Sebagai bagian dari kekuasaan, Kominfo memiliki kontrol dan jaringan yang kuat dalam kaitannya dengan industri teknologi. Menghubungkan produk lokal dengan rekanan korporasi yang mumpuni bisa menjadi salah satu sinergi yang dapat dilakukan oleh pemerintah. Menggandeng industri telekomunikasi bisa menjadi salah satu upaya memprioritaskan inovasi produk OTT lokal.
Memberikan perlindungan kepada produk lokal bukan berarti antipati dengan produk luar. Kita harus menciptakan budaya menggunakan produk lokal sebagai bagian “agenda revolusi”. Di sisi lain harus ada peningkatan kualitas dari pengembang lokal untuk memastikan produk yang dibuatnya bisa bersaing dengan layanan asing dan menjadi pilihan konsumen lokal.

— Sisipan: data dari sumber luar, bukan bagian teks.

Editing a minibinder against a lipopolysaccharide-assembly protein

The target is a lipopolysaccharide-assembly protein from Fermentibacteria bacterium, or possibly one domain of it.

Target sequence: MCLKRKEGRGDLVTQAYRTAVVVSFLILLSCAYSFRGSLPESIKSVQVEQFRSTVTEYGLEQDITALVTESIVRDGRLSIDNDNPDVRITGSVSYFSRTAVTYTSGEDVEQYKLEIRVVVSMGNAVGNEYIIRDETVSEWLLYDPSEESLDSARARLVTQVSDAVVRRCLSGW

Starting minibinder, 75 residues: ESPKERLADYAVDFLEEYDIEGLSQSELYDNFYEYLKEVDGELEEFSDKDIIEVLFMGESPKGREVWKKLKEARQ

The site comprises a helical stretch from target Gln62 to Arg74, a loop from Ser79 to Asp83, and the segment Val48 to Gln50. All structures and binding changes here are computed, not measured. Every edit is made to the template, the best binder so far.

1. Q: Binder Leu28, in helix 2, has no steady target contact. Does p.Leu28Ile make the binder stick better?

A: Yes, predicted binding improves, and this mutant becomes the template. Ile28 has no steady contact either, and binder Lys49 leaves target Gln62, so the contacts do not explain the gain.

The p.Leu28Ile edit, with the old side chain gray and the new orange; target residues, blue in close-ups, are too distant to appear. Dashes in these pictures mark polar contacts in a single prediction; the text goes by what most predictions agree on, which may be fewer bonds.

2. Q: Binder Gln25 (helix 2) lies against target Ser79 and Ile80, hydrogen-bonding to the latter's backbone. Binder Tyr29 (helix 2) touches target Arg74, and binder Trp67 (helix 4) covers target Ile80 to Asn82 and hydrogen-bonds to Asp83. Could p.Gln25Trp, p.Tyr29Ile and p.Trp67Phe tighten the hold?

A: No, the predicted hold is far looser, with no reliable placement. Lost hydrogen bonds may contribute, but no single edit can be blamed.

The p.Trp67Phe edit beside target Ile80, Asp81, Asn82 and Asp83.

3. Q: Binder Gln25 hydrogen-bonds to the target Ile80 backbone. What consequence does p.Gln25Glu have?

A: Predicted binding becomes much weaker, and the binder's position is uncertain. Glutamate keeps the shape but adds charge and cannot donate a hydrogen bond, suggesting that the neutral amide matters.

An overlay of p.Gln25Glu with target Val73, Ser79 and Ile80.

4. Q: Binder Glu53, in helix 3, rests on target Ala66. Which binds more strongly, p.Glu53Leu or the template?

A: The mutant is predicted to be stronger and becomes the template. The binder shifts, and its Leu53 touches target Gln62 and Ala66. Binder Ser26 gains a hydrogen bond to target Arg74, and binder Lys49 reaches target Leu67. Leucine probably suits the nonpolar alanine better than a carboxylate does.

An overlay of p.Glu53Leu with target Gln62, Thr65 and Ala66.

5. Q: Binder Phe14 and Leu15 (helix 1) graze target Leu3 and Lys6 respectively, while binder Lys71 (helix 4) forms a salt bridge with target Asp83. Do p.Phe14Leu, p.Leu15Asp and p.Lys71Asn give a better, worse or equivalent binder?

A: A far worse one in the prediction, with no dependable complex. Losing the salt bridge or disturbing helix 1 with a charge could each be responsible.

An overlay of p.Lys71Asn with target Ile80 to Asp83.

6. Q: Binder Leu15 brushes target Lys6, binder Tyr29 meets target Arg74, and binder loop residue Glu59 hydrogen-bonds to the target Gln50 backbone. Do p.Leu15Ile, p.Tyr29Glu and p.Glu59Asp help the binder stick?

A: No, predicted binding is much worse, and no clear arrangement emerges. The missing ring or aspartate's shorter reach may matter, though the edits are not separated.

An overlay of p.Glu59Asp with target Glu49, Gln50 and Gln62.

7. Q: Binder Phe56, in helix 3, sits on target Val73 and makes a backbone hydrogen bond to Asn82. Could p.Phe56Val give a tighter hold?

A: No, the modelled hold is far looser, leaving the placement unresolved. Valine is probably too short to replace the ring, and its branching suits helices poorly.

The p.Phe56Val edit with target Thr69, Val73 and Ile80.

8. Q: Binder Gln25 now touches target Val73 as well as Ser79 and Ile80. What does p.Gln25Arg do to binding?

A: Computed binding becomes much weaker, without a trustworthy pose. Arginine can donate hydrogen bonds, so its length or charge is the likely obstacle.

Di Tiongkok misalnya, meski mungkin kebanyakan produk lahir dari batasan yang dilakukan oleh pemerintah terhadap layanan asing, WeChat bisa menjadi layanan yang mengglobal karena kualitas produk dan pola pikir pengembangnya yang ingin menciptakan produk berkelas dunia. Semua faktor tersebut harus dipenuhi agar kita dapat memenuhi premis awal, yaitu mendominasi konsumsi aplikasi dengan produk lokal.